Sasha approached. Sterkh rose, walked around his desk and stopped in front of her: shockingly tall, hunched over, lightly smelling of expensive cologne. A flash—a reflection of the sun on the metal plate of his bracelet slashed her eyes. At the same second Sterkh emitted a short sound—not quite a hiss, not quite the sigh of an asthmatic.
“Which track did I tell you to work on?”
“I started working on track one. It’s not my fault that…”
“I said to work with which track?!”
“It happened by itself! It’s not my fault!”
The slap in the face startled the air like a shot from a starting pistol. Sasha flew off and hit her back on the desk.
“When you opened Fragment number one hundred without permission—’it happened by itself?’ When you decided to experiment with a baby—also ‘happened by itself?’ Have you created your own academic program? All ‘by itself?’”
“I did not ask you to teach me!” Sasha screamed back. “I didn’t ask to be accepted here! You decided to teach me! It’s your fault! You…”

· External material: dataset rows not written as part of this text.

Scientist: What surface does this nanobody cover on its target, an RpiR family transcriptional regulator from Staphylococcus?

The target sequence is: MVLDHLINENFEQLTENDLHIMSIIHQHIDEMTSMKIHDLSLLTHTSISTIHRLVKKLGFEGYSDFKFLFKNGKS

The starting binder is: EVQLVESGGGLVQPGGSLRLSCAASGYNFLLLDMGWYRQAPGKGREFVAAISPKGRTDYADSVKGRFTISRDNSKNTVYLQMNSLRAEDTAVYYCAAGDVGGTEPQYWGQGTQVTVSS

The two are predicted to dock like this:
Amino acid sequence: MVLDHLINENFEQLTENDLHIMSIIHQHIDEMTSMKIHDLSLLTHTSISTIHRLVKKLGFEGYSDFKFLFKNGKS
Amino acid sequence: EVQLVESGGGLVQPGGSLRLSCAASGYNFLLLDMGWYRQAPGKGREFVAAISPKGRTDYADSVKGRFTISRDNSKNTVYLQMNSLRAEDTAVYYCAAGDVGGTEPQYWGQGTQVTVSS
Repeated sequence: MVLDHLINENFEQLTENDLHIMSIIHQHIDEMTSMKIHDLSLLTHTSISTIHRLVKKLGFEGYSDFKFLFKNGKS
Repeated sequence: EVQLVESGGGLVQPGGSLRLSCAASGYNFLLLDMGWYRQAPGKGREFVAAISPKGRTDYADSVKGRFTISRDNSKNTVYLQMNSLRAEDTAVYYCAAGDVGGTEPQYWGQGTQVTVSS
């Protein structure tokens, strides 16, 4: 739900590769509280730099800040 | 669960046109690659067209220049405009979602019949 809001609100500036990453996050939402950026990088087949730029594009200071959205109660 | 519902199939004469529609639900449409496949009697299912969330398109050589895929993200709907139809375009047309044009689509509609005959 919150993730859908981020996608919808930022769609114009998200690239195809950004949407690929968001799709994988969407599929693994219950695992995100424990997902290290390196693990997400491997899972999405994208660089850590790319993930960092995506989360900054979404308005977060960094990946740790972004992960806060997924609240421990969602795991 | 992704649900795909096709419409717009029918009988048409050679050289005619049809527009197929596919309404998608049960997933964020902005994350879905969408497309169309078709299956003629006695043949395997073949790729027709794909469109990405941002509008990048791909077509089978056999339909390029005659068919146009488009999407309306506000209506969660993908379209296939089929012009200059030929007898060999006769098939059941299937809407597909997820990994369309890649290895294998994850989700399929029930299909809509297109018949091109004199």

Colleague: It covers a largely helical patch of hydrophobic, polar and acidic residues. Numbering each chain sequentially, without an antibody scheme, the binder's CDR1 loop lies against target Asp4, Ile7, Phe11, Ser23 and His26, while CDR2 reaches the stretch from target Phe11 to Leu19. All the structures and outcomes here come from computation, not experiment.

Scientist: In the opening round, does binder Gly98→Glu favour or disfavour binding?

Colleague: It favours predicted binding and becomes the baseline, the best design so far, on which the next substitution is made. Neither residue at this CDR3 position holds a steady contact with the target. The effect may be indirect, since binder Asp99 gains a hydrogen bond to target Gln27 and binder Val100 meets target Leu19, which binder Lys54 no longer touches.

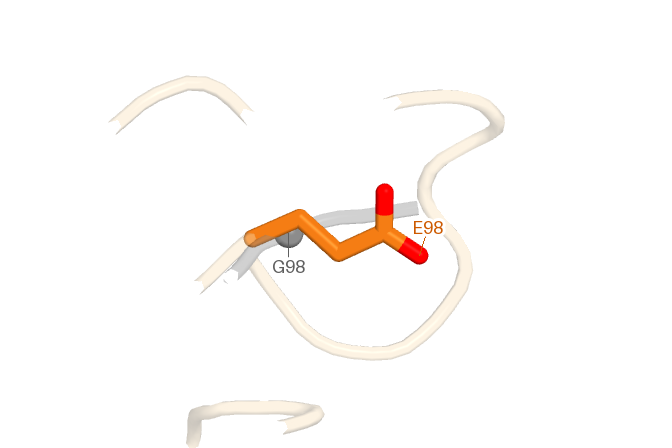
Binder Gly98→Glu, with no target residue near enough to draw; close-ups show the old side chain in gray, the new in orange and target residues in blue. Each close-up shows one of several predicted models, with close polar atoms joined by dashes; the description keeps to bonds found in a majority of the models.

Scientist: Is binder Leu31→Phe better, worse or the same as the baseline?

A release of energy. Transformation from one state to another. The insight was sudden like a flash of light—Sasha sensed within herself the power to make a part of herself, to absorb Sterkh, and Kozhennikov himself, and the entire Institute. Moreover, she felt a pressing need to do it right this minute.
She detonated herself like a grenade, ran all over in a stream, and enveloped the entire auditorium in a thin fog. A split second, and the fog thickened and charged at Sterkh, storming into his nostrils, pouring into his throat, catching the foreign breath.